Please, I need help at this point of the proof. But I think I have it.
I'm going to run through a proof of uniform convergence of \( \log^{\circ n} (\beta_\lambda(s+n)) \); to get a feel for what it might look like. I might make some errors, but this is looking like it might work.

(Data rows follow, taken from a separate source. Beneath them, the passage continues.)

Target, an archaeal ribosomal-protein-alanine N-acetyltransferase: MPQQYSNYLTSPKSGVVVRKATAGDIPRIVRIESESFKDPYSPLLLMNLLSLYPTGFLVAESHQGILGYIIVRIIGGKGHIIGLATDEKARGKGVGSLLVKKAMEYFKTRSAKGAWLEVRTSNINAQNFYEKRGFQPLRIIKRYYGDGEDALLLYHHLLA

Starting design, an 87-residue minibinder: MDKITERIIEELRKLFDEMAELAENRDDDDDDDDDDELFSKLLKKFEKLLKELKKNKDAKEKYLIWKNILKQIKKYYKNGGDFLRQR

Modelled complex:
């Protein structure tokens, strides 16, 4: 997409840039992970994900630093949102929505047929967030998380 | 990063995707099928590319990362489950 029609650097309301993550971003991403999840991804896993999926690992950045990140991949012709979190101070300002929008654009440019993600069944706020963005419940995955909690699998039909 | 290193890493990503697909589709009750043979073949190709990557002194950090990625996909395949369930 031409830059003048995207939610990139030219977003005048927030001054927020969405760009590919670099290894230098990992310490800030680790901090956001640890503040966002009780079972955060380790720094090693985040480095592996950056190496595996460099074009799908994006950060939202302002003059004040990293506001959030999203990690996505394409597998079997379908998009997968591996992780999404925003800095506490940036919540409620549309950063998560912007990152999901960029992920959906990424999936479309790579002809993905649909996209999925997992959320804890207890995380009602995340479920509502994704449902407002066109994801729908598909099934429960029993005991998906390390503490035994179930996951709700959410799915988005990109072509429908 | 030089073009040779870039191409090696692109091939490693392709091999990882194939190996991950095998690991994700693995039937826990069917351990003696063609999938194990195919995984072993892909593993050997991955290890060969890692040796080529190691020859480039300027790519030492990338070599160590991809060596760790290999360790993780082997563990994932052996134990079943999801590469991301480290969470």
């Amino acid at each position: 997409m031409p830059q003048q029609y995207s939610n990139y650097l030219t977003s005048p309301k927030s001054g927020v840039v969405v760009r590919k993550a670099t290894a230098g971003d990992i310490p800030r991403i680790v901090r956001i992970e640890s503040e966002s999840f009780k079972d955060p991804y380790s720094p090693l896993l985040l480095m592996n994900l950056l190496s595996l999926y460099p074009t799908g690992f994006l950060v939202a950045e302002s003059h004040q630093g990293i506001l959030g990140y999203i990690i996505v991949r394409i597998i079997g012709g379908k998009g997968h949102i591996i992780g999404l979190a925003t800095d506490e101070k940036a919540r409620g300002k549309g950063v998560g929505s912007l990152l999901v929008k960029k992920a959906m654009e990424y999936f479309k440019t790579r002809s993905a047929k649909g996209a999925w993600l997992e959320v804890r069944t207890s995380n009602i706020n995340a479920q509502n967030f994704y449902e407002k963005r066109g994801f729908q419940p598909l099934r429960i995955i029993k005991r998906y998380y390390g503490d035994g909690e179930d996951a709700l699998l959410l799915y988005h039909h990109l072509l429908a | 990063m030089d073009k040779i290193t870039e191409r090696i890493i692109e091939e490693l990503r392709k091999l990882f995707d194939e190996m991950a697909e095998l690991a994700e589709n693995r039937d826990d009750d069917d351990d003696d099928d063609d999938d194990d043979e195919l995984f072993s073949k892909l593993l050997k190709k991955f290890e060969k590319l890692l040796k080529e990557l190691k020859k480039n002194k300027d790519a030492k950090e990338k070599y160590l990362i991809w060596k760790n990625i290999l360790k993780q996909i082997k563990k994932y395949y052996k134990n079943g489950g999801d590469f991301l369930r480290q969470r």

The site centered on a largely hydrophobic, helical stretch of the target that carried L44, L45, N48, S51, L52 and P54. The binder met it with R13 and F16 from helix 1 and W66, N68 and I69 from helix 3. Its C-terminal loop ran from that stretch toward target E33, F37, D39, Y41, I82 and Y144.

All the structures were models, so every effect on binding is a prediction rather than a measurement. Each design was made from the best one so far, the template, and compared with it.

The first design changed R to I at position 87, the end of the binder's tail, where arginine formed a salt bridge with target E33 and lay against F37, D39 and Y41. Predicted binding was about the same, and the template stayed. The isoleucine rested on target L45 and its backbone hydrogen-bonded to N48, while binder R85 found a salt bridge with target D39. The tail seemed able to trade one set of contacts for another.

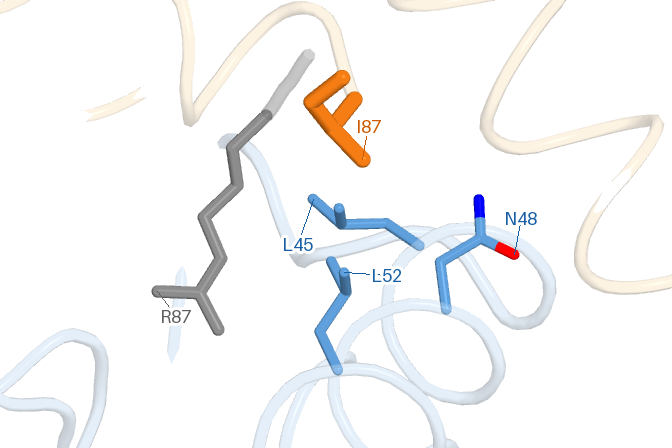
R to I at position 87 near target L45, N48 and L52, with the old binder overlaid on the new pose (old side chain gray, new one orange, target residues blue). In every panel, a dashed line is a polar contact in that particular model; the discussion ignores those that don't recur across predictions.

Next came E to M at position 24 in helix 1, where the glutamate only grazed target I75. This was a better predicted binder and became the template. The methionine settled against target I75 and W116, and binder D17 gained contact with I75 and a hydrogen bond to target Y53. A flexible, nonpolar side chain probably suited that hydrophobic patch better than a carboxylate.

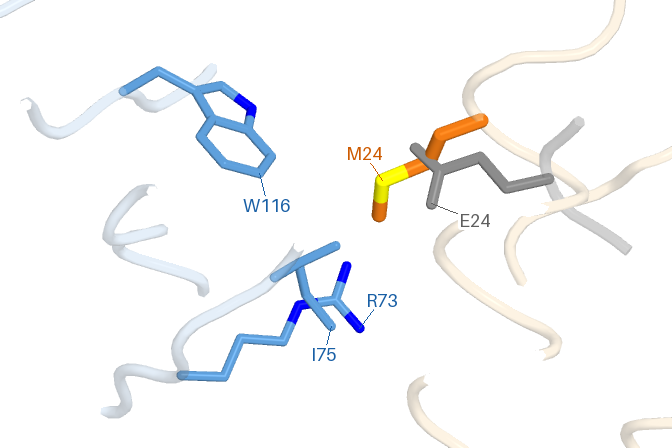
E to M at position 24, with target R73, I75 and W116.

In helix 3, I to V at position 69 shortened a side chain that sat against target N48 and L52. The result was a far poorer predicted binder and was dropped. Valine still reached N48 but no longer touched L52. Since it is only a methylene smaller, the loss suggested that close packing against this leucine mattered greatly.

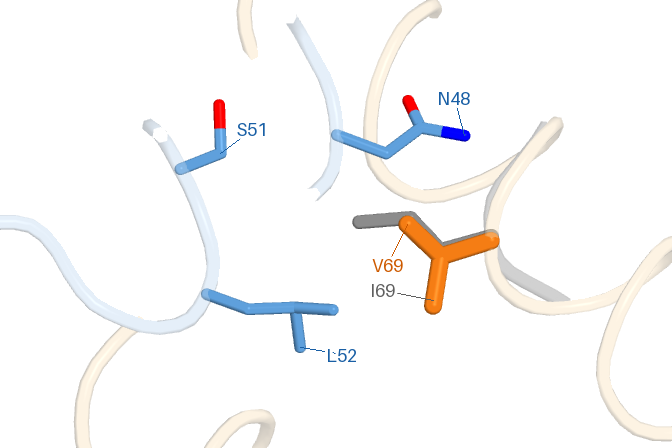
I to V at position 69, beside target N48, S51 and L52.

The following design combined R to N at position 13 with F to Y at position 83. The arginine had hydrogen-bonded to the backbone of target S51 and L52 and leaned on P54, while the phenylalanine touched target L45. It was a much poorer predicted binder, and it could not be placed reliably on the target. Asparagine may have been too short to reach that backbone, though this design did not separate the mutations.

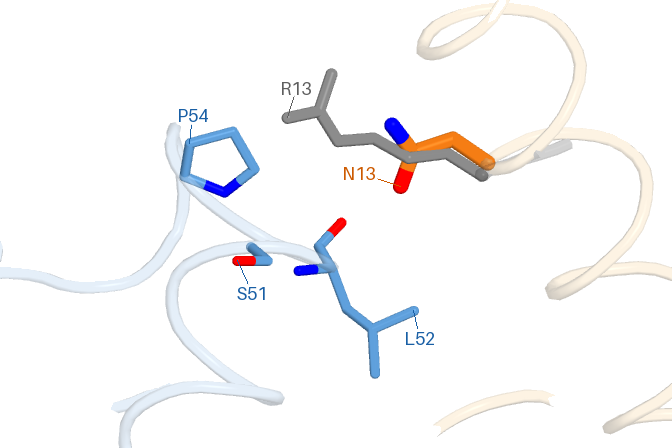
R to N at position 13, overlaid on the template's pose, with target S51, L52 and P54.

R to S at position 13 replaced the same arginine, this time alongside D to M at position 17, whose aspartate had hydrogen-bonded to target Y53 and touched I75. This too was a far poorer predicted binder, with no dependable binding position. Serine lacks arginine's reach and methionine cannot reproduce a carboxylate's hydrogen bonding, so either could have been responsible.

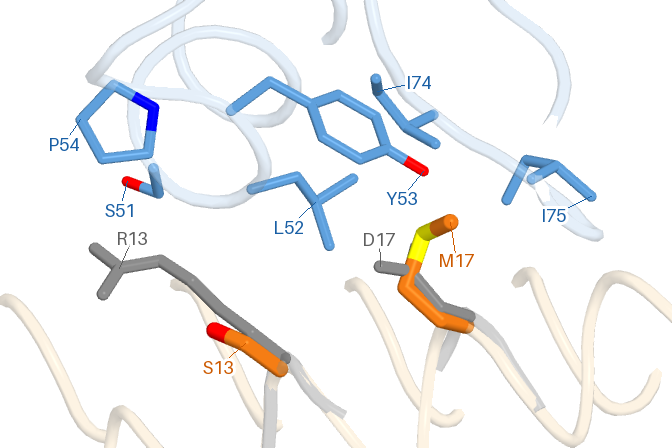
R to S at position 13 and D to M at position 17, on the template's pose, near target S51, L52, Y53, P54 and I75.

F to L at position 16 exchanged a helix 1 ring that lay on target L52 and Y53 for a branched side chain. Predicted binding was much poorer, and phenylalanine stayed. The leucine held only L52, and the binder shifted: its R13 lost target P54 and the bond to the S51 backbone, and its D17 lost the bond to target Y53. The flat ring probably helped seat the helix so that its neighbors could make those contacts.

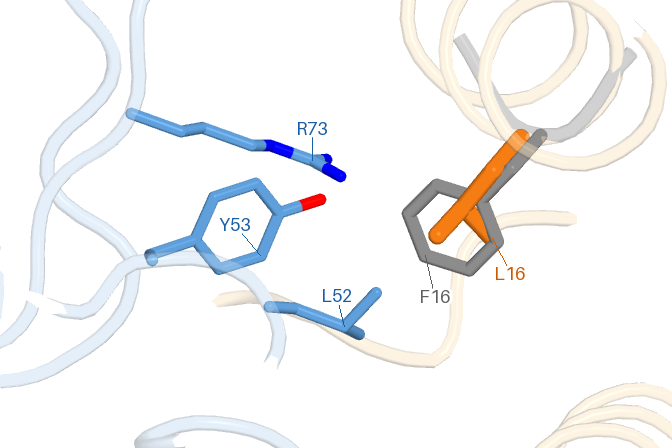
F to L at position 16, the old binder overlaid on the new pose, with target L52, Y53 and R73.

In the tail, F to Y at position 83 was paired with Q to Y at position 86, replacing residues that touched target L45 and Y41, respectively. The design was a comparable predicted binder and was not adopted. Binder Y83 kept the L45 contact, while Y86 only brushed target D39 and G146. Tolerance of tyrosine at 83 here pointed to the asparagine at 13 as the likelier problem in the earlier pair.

Let's start by considering \( \lambda \in \mathbb{C} \) and \( s \in \mathbb{C} \) as variables; assume that \( \Re(\lambda) > \delta \) and \( |\lambda(j-s) - (2k+1)\pi i| > \delta \) for some \( \delta > 0 \); and \( j,k \in \mathbb{Z} \) with \( j \ge 1 \). We'll call this set \( \mathbb{L} \). As such, \( (s,\lambda) \in \mathbb{L} \). We have a holomorphic function for \( (s,\lambda) \in \mathbb{L} \) given by,
\(
\beta_\lambda(s) = \Omega_{j=1}^\infty \frac{e^z}{e^{\lambda(j-s)} + 1}\,\bullet z\\
\)
This satisfies the functional equation,
\(
\beta_\lambda(s+1) = \frac{e^{\beta_\lambda(s)}}{e^{-\lambda s} + 1}\\
\)
And the way we've constructed \( \mathbb{L} \) is such that for any compact subset \( \mathcal{U} \subset \mathbb{L} \) we must have,
\(
\sum_{j=1}^\infty ||\frac{1}{e^{\lambda(j-s)} + 1}||_{(s,\lambda) \in \mathcal{U}} < \infty\\
\)
This is all that's needed to prove holomorphy of \( \beta_\lambda(s) \) by the same proof which constructed \( \phi \). In which,
\(
\log \beta_{\lambda}(s+1) = \beta_\lambda(s) + \mathcal{O}(e^{-\delta \Re(s)})\\
\)
And just as well by Taylor's theorem,
\(
\log(\beta_\lambda(s+1) + \mathcal{O}(e^{-\delta \Re(s)})) = \beta_\lambda(s) + \mathcal{O}(e^{-\delta \Re(s)})\\
\)
Which holds as \( \Re(s) \to \infty \) by construction. So in defining a sequence of convergents \( \tau_\lambda^{n}(s) \) where,
\(
\tau_\lambda^n(s) = \log(\beta_\lambda(s+1) + \tau_\lambda^{n-1}(s+1)) - \beta(s)\\
\)
As \( \Re(s)\to \infty \) for \( (s,\lambda) \in \mathbb{L} \), we get by induction \( \tau_\lambda^n(s) = \mathcal{O}(e^{-\delta \Re(s)}) \to 0 \) as \( \Re(s) \to \infty \). We may expect a swift enough convergence in this manner. Then,
\(
\beta_\lambda(s+1) + \tau_\lambda^n(s+1) = e^{\beta(s) + \tau_\lambda^{n+1}(s)}\\
\)
To which,
\(
|\tau_\lambda^n(s) - \tau_\lambda^m(s)| \le Ae^{-\delta \Re(s)}\\
\)
So at infinity we have a normality condition, in which \( \tau_\lambda^n(s) \) is bounded for large enough \( n > N \). Where convergence should follow for \( (s,\lambda) \in \mathbb{L} \) when \( \Re(s) > X \). And here is where we need a Riemann mapping on \( \lambda \)...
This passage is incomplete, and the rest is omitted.